My input is a count matrix with samples in columns and genes in rows, i.e:
XXX1 XXX2 XXX3
Gene 1
Gene 2
Gene 3
My sample information table:
condition
XXX1 y
XXX2 y
XXX3 n
My code:
data<-read.csv("Input.csv", header=TRUE, row.names = 1, stringsAsFactors = FALSE)
colnames(data) <- substring(colnames(data), 2)
colData<-read.csv("Condition.csv",header = TRUE, row.names = 1)
#Double check names match up between Sample and data matrix
all(rownames(colData)==colnames(data))
dds<-DESeqDataSetFromMatrix(countData = data, colData = colData, design= ~condition)

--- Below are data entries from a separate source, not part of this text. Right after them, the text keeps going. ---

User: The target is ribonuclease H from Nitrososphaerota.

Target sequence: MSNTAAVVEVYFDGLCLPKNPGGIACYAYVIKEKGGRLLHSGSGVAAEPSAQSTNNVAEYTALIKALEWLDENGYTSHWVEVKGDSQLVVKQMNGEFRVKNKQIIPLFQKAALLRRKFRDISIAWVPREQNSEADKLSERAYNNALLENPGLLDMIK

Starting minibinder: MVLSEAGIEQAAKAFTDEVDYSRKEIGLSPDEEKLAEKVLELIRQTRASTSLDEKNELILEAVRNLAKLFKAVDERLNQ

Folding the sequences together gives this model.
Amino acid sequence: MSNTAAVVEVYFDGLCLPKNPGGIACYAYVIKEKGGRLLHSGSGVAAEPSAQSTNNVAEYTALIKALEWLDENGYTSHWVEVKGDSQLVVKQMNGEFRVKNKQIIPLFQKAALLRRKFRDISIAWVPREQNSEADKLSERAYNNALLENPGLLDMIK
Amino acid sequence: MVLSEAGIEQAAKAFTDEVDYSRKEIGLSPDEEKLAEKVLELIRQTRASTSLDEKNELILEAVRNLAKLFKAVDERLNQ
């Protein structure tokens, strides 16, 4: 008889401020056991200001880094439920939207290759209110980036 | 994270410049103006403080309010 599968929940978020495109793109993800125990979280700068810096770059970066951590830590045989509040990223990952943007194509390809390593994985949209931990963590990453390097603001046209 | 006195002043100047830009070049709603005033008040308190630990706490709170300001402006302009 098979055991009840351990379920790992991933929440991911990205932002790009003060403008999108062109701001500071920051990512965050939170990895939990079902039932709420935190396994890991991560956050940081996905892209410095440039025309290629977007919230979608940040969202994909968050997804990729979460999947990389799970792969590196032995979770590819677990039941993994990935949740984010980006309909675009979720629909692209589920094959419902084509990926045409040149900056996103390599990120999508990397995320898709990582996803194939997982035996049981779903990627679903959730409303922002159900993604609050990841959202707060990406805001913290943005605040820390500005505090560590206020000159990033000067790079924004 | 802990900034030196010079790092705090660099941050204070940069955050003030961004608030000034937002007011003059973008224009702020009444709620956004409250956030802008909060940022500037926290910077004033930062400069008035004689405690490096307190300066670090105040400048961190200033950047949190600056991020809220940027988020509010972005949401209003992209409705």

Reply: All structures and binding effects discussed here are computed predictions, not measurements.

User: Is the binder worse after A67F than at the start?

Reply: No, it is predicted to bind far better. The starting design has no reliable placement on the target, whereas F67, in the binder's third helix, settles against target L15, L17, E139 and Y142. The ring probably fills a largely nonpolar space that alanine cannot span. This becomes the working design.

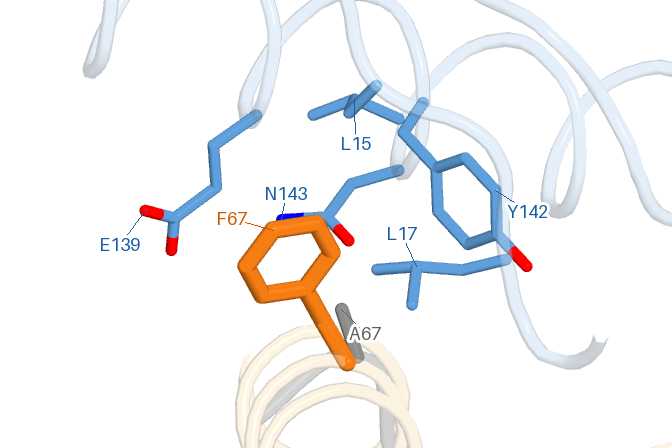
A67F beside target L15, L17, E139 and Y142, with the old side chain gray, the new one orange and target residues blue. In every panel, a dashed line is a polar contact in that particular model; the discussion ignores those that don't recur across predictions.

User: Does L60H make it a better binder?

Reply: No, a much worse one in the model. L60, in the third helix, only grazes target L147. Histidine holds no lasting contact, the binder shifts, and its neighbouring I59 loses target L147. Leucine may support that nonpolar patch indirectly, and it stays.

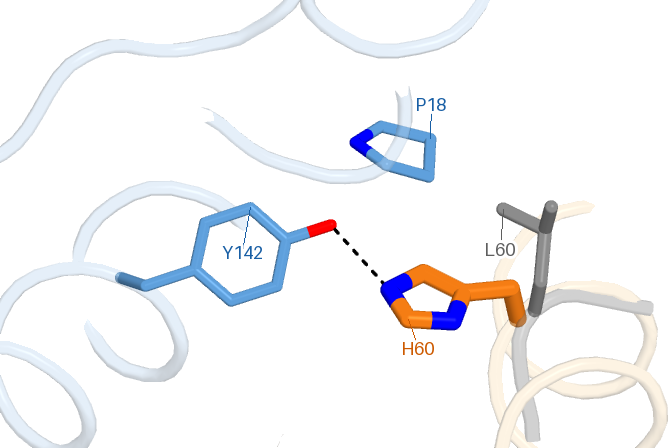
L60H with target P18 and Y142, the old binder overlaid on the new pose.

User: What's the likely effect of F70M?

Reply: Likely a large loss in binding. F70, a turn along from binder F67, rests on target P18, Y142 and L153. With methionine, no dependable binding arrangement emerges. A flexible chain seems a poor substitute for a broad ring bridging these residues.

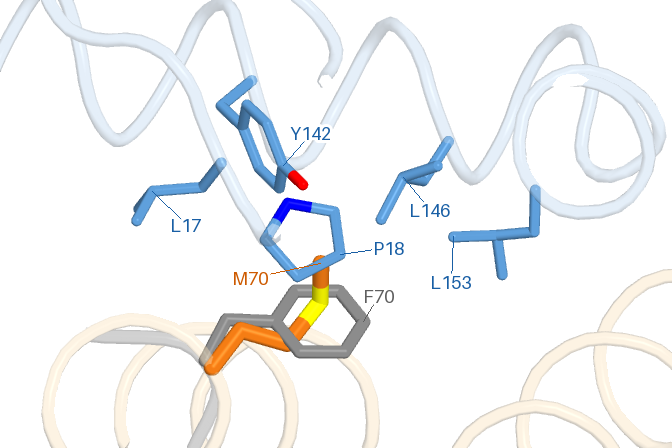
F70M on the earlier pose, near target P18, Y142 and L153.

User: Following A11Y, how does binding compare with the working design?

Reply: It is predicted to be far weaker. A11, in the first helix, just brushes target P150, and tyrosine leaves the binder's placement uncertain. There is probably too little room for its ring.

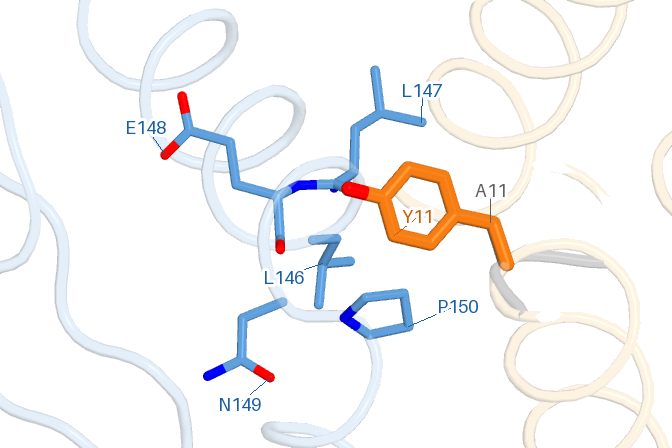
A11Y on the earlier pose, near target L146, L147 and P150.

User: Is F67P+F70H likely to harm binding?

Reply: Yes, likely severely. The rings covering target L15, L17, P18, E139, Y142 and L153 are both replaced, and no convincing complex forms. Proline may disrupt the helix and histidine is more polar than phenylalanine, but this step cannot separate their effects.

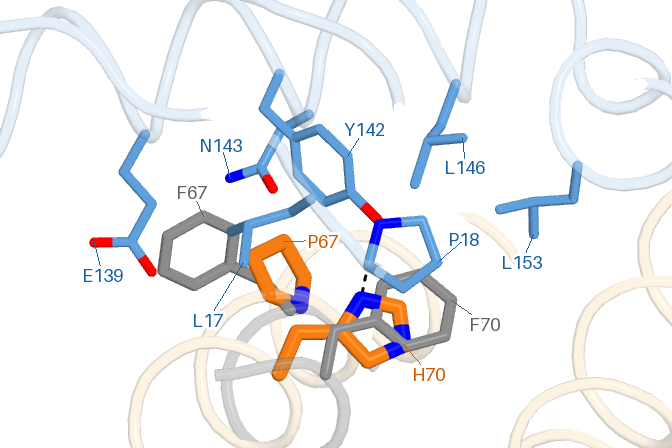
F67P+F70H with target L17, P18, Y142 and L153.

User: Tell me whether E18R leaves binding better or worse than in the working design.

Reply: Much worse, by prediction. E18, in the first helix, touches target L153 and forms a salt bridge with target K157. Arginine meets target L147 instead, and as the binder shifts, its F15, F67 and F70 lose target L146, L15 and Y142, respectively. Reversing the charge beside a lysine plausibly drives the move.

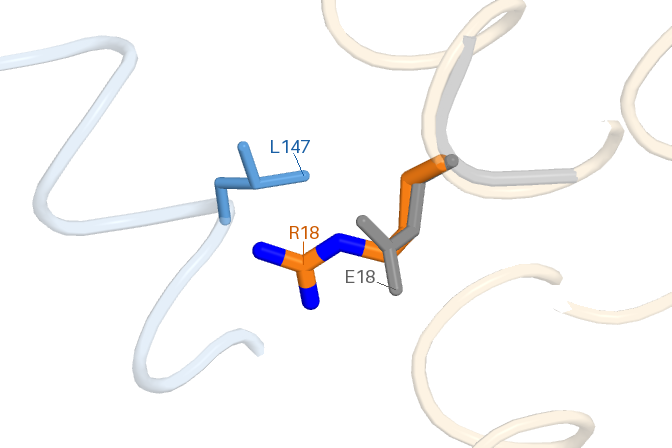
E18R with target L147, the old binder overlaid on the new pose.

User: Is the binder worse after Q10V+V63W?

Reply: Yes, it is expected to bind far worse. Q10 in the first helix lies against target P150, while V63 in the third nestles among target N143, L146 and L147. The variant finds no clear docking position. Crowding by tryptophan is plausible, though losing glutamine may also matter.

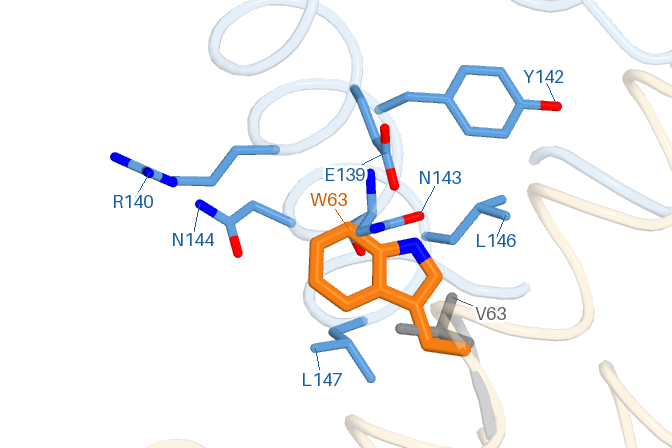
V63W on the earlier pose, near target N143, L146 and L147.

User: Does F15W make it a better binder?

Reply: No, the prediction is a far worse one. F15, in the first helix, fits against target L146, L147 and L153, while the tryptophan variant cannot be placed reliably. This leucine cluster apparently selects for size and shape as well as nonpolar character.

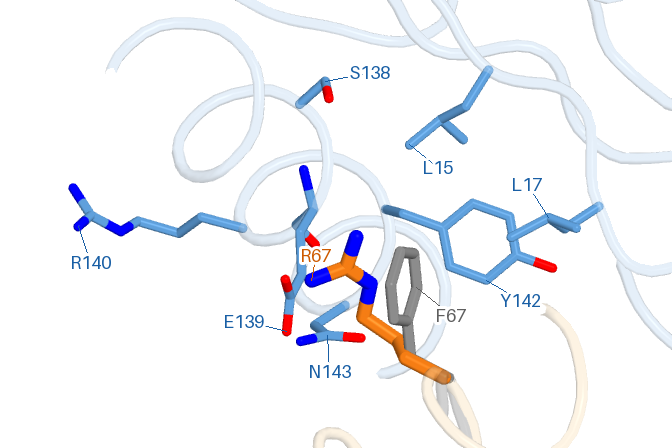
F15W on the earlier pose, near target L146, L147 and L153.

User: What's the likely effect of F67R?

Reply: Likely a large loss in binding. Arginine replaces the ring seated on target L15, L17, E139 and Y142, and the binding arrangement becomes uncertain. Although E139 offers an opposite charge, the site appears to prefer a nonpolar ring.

dds$condition <- factor(dds$condition, levels = c("no","yes"))
dds<-DESeq(dds)
res<-results(dds)
My results:
summary(res)
out of 20338 with nonzero total read count
adjusted p-value < 0.1
LFC > 0 (up) : 0, 0%
LFC < 0 (down) : 0, 0%
outliers [1] : 0, 0%
low counts [2] : 0, 0%
(mean count < 0)
sum(res$padj < 0.1, na.rm=TRUE)
[1] 0
Since it doesn't follow to have 0 differentially expressed genes, I'm not sure what I've done wrong.
Thanks!
So, that was just to show how my files are arranged. My input has 183 samples and 20338 genes.
And how do you know that the two groups have any differences in gene expression?